RECORDS FOR THIS TASK below:
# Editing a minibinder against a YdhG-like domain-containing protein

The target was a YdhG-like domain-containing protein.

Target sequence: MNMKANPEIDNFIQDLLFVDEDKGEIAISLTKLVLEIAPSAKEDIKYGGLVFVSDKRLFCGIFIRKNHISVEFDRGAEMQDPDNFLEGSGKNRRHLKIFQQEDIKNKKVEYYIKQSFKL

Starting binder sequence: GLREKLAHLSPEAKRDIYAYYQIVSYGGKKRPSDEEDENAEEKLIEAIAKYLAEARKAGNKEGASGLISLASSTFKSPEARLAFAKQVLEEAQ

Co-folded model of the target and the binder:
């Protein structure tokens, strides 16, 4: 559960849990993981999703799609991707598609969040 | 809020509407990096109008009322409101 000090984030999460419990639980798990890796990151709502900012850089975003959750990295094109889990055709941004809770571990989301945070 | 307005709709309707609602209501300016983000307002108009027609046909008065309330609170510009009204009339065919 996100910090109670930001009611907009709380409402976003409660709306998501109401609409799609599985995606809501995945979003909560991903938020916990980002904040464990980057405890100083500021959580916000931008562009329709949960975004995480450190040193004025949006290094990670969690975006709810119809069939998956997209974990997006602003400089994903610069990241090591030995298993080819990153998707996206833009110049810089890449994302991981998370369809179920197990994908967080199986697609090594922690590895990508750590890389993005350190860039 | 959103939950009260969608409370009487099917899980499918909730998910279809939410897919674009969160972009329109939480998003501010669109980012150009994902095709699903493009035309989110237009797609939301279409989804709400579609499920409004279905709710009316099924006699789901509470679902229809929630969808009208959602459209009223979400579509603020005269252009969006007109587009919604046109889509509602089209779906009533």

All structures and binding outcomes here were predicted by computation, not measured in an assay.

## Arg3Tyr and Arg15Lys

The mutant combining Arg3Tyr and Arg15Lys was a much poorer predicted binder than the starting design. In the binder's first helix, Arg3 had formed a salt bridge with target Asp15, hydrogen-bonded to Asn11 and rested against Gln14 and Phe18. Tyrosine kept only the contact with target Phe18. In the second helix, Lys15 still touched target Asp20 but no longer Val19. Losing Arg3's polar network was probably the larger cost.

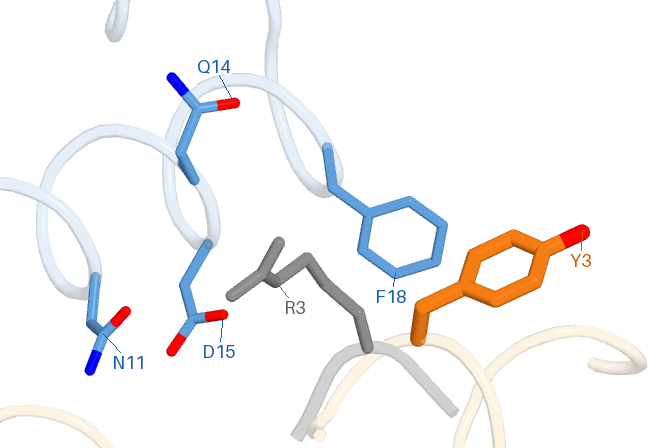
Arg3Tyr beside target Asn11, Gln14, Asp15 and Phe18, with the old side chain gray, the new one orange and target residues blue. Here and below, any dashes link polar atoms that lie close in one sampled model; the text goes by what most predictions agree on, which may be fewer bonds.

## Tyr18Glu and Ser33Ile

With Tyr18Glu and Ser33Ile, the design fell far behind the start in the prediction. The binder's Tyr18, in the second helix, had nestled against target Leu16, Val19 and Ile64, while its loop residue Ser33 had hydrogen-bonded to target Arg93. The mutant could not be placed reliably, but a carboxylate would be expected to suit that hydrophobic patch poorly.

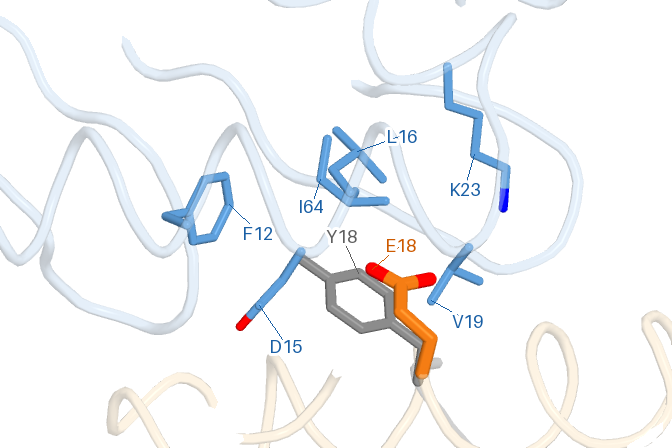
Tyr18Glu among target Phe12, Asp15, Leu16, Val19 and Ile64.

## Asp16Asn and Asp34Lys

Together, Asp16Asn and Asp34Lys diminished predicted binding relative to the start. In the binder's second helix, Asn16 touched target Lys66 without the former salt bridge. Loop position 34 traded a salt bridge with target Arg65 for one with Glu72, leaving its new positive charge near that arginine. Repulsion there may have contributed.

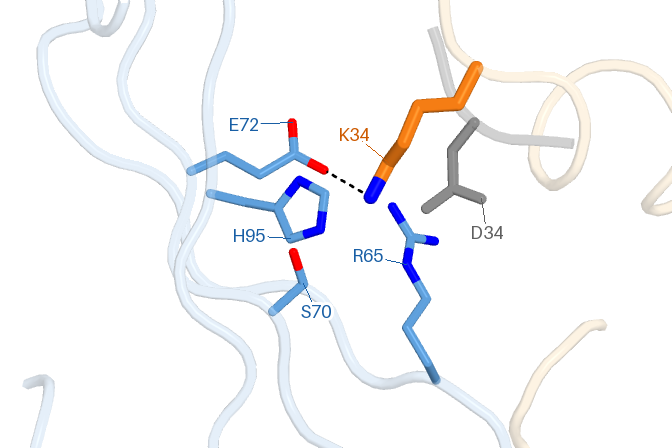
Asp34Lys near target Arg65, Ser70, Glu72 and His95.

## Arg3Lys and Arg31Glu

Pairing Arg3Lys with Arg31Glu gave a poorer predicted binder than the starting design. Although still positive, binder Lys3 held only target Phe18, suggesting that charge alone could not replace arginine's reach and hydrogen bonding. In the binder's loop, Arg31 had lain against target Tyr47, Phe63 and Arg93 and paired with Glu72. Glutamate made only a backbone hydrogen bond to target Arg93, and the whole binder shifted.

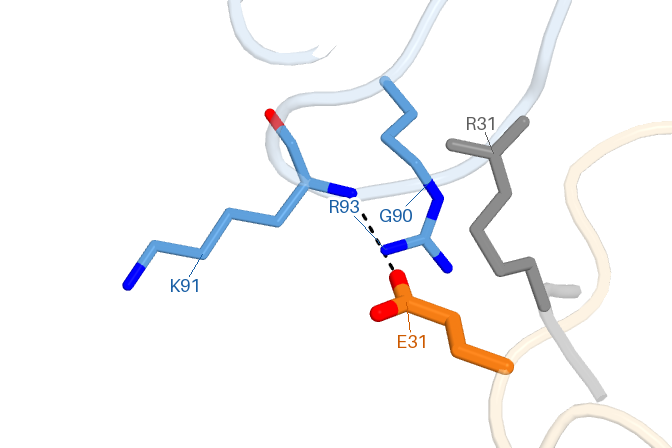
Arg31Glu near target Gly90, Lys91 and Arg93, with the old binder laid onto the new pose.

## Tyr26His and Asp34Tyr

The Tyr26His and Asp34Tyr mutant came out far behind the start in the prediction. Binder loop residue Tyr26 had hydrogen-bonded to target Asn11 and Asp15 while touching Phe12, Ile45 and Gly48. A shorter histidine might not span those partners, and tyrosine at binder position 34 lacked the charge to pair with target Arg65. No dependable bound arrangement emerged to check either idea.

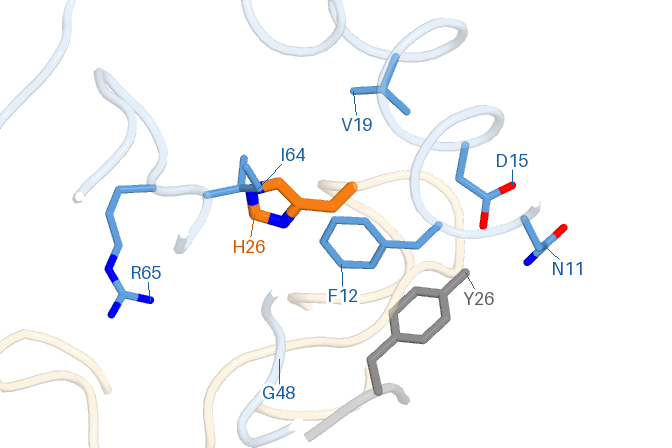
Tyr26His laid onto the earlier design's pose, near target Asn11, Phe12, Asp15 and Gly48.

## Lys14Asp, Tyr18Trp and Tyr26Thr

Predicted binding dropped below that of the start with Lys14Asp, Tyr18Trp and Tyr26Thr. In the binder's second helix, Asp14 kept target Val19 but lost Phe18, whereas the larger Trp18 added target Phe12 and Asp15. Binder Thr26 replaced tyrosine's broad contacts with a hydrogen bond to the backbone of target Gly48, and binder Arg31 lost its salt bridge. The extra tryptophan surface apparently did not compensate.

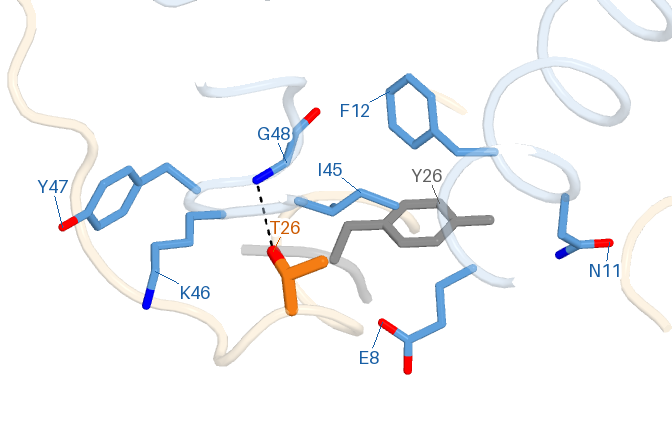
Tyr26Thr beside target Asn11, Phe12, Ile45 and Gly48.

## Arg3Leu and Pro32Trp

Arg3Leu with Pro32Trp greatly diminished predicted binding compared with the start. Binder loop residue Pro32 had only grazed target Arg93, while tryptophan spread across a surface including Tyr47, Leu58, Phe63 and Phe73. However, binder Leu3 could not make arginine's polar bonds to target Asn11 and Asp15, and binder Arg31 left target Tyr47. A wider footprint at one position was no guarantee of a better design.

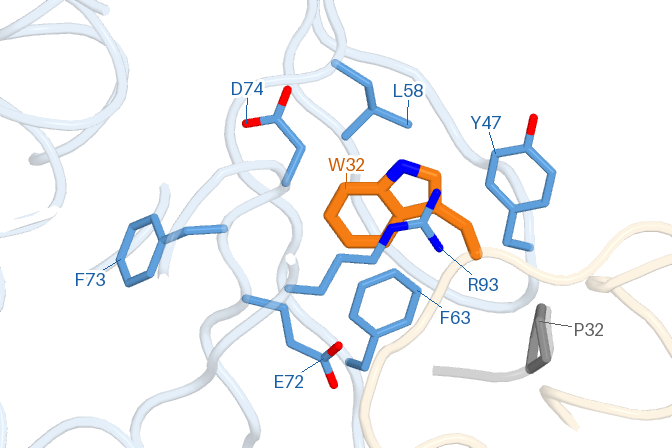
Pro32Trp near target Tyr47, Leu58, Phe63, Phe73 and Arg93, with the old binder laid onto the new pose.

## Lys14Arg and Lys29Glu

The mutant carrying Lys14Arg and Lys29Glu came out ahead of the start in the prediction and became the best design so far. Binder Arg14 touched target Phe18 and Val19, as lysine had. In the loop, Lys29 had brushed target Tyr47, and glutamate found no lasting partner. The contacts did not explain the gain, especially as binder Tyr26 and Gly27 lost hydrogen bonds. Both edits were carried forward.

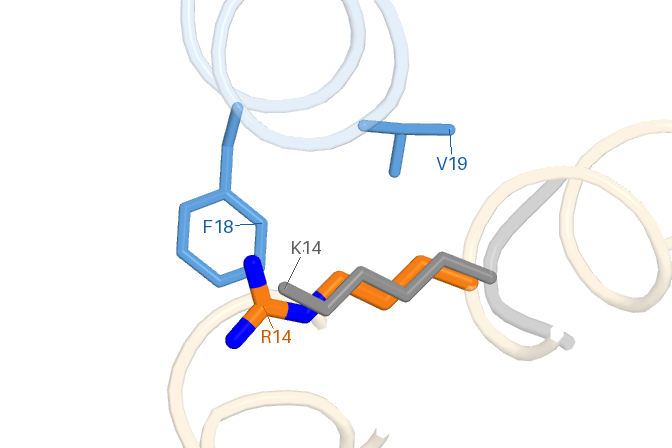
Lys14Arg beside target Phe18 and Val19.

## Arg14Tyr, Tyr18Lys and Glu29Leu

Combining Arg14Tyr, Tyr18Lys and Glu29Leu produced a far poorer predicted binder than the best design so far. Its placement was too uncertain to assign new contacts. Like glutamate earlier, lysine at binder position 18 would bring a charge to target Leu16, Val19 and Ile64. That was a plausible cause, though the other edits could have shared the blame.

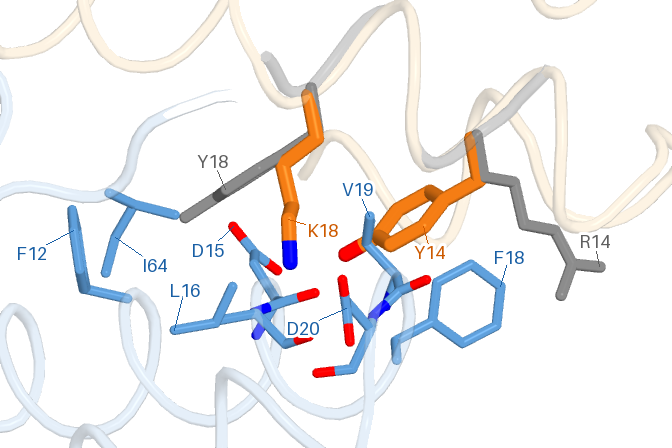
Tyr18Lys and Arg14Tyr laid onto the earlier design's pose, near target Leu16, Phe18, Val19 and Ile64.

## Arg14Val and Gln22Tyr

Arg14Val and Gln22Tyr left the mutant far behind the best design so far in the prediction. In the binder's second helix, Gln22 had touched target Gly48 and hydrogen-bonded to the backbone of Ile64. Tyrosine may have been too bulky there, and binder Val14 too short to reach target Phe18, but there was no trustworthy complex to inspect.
End of RECORDS FOR THIS TASK.
## ABOUT THIS EXERCISE
In your output, repeat the listing above exactly and include none of the pictures.

## ANSWER TO THIS EXERCISE
# Editing a minibinder against a YdhG-like domain-containing protein

The target was a YdhG-like domain-containing protein.

Target sequence: MNMKANPEIDNFIQDLLFVDEDKGEIAISLTKLVLEIAPSAKEDIKYGGLVFVSDKRLFCGIFIRKNHISVEFDRGAEMQDPDNFLEGSGKNRRHLKIFQQEDIKNKKVEYYIKQSFKL

Starting binder sequence: GLREKLAHLSPEAKRDIYAYYQIVSYGGKKRPSDEEDENAEEKLIEAIAKYLAEARKAGNKEGASGLISLASSTFKSPEARLAFAKQVLEEAQ

Co-folded model of the target and the binder:
């Protein structure tokens, strides 16, 4: 559960849990993981999703799609991707598609969040 | 809020509407990096109008009322409101 000090984030999460419990639980798990890796990151709502900012850089975003959750990295094109889990055709941004809770571990989301945070 | 307005709709309707609602209501300016983000307002108009027609046909008065309330609170510009009204009339065919 996100910090109670930001009611907009709380409402976003409660709306998501109401609409799609599985995606809501995945979003909560991903938020916990980002904040464990980057405890100083500021959580916000931008562009329709949960975004995480450190040193004025949006290094990670969690975006709810119809069939998956997209974990997006602003400089994903610069990241090591030995298993080819990153998707996206833009110049810089890449994302991981998370369809179920197990994908967080199986697609090594922690590895990508750590890389993005350190860039 | 959103939950009260969608409370009487099917899980499918909730998910279809939410897919674009969160972009329109939480998003501010669109980012150009994902095709699903493009035309989110237009797609939301279409989804709400579609499920409004279905709710009316099924006699789901509470679902229809929630969808009208959602459209009223979400579509603020005269252009969006007109587009919604046109889509509602089209779906009533």

All structures and binding outcomes here were predicted by computation, not measured in an assay.

## Arg3Tyr and Arg15Lys

The mutant combining Arg3Tyr and Arg15Lys was a much poorer predicted binder than the starting design. In the binder's first helix, Arg3 had formed a salt bridge with target Asp15, hydrogen-bonded to Asn11 and rested against Gln14 and Phe18. Tyrosine kept only the contact with target Phe18. In the second helix, Lys15 still touched target Asp20 but no longer Val19. Losing Arg3's polar network was probably the larger cost.

Arg3Tyr beside target Asn11, Gln14, Asp15 and Phe18, with the old side chain gray, the new one orange and target residues blue. Here and below, any dashes link polar atoms that lie close in one sampled model; the text goes by what most predictions agree on, which may be fewer bonds.

## Tyr18Glu and Ser33Ile

With Tyr18Glu and Ser33Ile, the design fell far behind the start in the prediction. The binder's Tyr18, in the second helix, had nestled against target Leu16, Val19 and Ile64, while its loop residue Ser33 had hydrogen-bonded to target Arg93. The mutant could not be placed reliably, but a carboxylate would be expected to suit that hydrophobic patch poorly.

Tyr18Glu among target Phe12, Asp15, Leu16, Val19 and Ile64.

## Asp16Asn and Asp34Lys

Together, Asp16Asn and Asp34Lys diminished predicted binding relative to the start. In the binder's second helix, Asn16 touched target Lys66 without the former salt bridge. Loop position 34 traded a salt bridge with target Arg65 for one with Glu72, leaving its new positive charge near that arginine. Repulsion there may have contributed.

Asp34Lys near target Arg65, Ser70, Glu72 and His95.

## Arg3Lys and Arg31Glu

Pairing Arg3Lys with Arg31Glu gave a poorer predicted binder than the starting design. Although still positive, binder Lys3 held only target Phe18, suggesting that charge alone could not replace arginine's reach and hydrogen bonding. In the binder's loop, Arg31 had lain against target Tyr47, Phe63 and Arg93 and paired with Glu72. Glutamate made only a backbone hydrogen bond to target Arg93, and the whole binder shifted.

Arg31Glu near target Gly90, Lys91 and Arg93, with the old binder laid onto the new pose.

## Tyr26His and Asp34Tyr

The Tyr26His and Asp34Tyr mutant came out far behind the start in the prediction. Binder loop residue Tyr26 had hydrogen-bonded to target Asn11 and Asp15 while touching Phe12, Ile45 and Gly48. A shorter histidine might not span those partners, and tyrosine at binder position 34 lacked the charge to pair with target Arg65. No dependable bound arrangement emerged to check either idea.

Tyr26His laid onto the earlier design's pose, near target Asn11, Phe12, Asp15 and Gly48.

## Lys14Asp, Tyr18Trp and Tyr26Thr

Predicted binding dropped below that of the start with Lys14Asp, Tyr18Trp and Tyr26Thr. In the binder's second helix, Asp14 kept target Val19 but lost Phe18, whereas the larger Trp18 added target Phe12 and Asp15. Binder Thr26 replaced tyrosine's broad contacts with a hydrogen bond to the backbone of target Gly48, and binder Arg31 lost its salt bridge. The extra tryptophan surface apparently did not compensate.

Tyr26Thr beside target Asn11, Phe12, Ile45 and Gly48.

## Arg3Leu and Pro32Trp

Arg3Leu with Pro32Trp greatly diminished predicted binding compared with the start. Binder loop residue Pro32 had only grazed target Arg93, while tryptophan spread across a surface including Tyr47, Leu58, Phe63 and Phe73. However, binder Leu3 could not make arginine's polar bonds to target Asn11 and Asp15, and binder Arg31 left target Tyr47. A wider footprint at one position was no guarantee of a better design.

Pro32Trp near target Tyr47, Leu58, Phe63, Phe73 and Arg93, with the old binder laid onto the new pose.

## Lys14Arg and Lys29Glu

The mutant carrying Lys14Arg and Lys29Glu came out ahead of the start in the prediction and became the best design so far. Binder Arg14 touched target Phe18 and Val19, as lysine had. In the loop, Lys29 had brushed target Tyr47, and glutamate found no lasting partner. The contacts did not explain the gain, especially as binder Tyr26 and Gly27 lost hydrogen bonds. Both edits were carried forward.

Lys14Arg beside target Phe18 and Val19.

## Arg14Tyr, Tyr18Lys and Glu29Leu

Combining Arg14Tyr, Tyr18Lys and Glu29Leu produced a far poorer predicted binder than the best design so far. Its placement was too uncertain to assign new contacts. Like glutamate earlier, lysine at binder position 18 would bring a charge to target Leu16, Val19 and Ile64. That was a plausible cause, though the other edits could have shared the blame.

Tyr18Lys and Arg14Tyr laid onto the earlier design's pose, near target Leu16, Phe18, Val19 and Ile64.

## Arg14Val and Gln22Tyr

Arg14Val and Gln22Tyr left the mutant far behind the best design so far in the prediction. In the binder's second helix, Gln22 had touched target Gly48 and hydrogen-bonded to the backbone of Ile64. Tyrosine may have been too bulky there, and binder Val14 too short to reach target Phe18, but there was no trustworthy complex to inspect.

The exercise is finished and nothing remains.